Go over the lines below, and when one contains the word "affinity", copy it.

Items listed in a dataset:
-=-=-
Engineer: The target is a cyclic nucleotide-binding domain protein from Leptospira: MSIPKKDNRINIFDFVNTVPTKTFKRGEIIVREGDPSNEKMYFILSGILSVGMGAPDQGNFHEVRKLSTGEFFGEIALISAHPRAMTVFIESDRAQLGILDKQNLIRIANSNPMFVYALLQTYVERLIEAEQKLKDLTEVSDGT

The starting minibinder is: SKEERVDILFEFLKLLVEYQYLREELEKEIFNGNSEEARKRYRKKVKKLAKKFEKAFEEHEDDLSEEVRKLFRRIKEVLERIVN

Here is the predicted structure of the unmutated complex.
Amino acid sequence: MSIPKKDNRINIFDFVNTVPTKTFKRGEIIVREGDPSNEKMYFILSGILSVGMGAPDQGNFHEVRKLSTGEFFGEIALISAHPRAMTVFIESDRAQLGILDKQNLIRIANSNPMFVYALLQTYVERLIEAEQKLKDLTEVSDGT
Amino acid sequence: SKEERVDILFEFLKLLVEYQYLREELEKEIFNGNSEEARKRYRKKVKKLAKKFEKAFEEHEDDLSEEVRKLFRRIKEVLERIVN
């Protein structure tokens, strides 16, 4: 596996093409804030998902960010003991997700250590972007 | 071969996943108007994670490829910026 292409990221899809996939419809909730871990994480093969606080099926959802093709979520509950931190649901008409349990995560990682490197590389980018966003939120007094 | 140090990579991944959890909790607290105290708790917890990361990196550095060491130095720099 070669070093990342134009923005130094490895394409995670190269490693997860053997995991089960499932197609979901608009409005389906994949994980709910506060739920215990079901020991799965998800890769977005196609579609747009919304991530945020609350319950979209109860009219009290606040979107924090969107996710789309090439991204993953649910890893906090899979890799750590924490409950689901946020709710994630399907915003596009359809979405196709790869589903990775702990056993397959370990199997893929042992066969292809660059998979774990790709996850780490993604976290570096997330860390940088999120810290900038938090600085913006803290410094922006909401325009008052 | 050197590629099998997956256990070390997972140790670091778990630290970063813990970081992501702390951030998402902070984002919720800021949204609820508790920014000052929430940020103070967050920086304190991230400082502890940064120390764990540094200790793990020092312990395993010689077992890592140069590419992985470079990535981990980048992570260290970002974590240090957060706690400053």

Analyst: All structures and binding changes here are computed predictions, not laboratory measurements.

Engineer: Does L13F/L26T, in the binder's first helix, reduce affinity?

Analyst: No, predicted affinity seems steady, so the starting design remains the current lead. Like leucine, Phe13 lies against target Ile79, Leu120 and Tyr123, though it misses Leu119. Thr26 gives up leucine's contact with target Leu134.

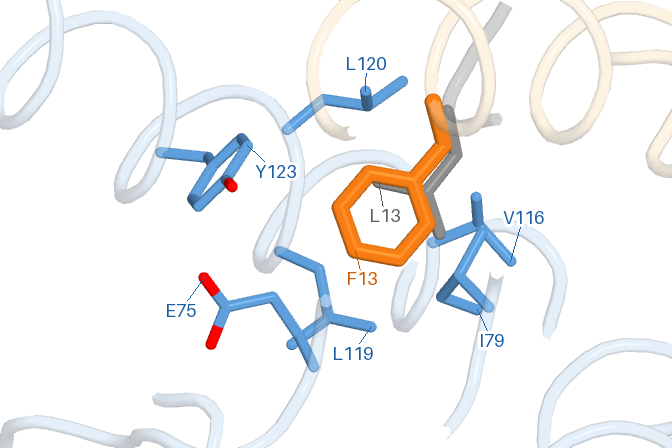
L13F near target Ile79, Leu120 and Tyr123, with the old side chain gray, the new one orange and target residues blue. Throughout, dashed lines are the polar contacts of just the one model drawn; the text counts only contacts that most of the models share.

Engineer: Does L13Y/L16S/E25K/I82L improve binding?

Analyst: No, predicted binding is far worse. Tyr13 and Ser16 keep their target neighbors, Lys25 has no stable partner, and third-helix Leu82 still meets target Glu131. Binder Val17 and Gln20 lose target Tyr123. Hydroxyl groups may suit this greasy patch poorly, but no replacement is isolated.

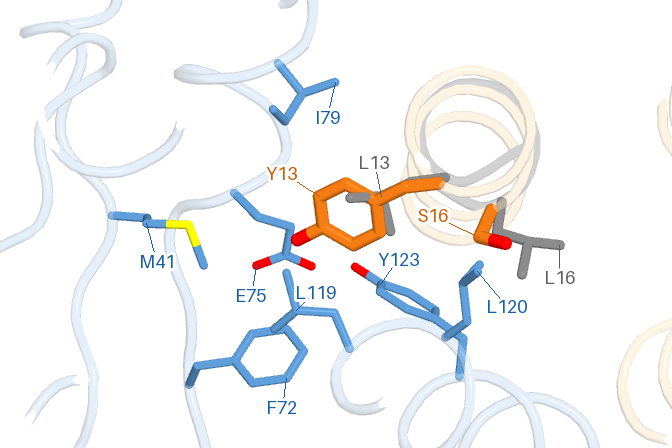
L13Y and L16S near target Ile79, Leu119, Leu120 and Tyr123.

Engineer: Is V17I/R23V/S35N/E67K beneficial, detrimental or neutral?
-=-=-
> [Your response]
Engineer: Does L13F/L26T, in the binder's first helix, reduce affinity?
Analyst: No, predicted affinity seems steady, so the starting design remains the current lead. Like leucine, Phe13 lies against target Ile79, Leu120 and Tyr123, though it misses Leu119. Thr26 gives up leucine's contact with target Leu134.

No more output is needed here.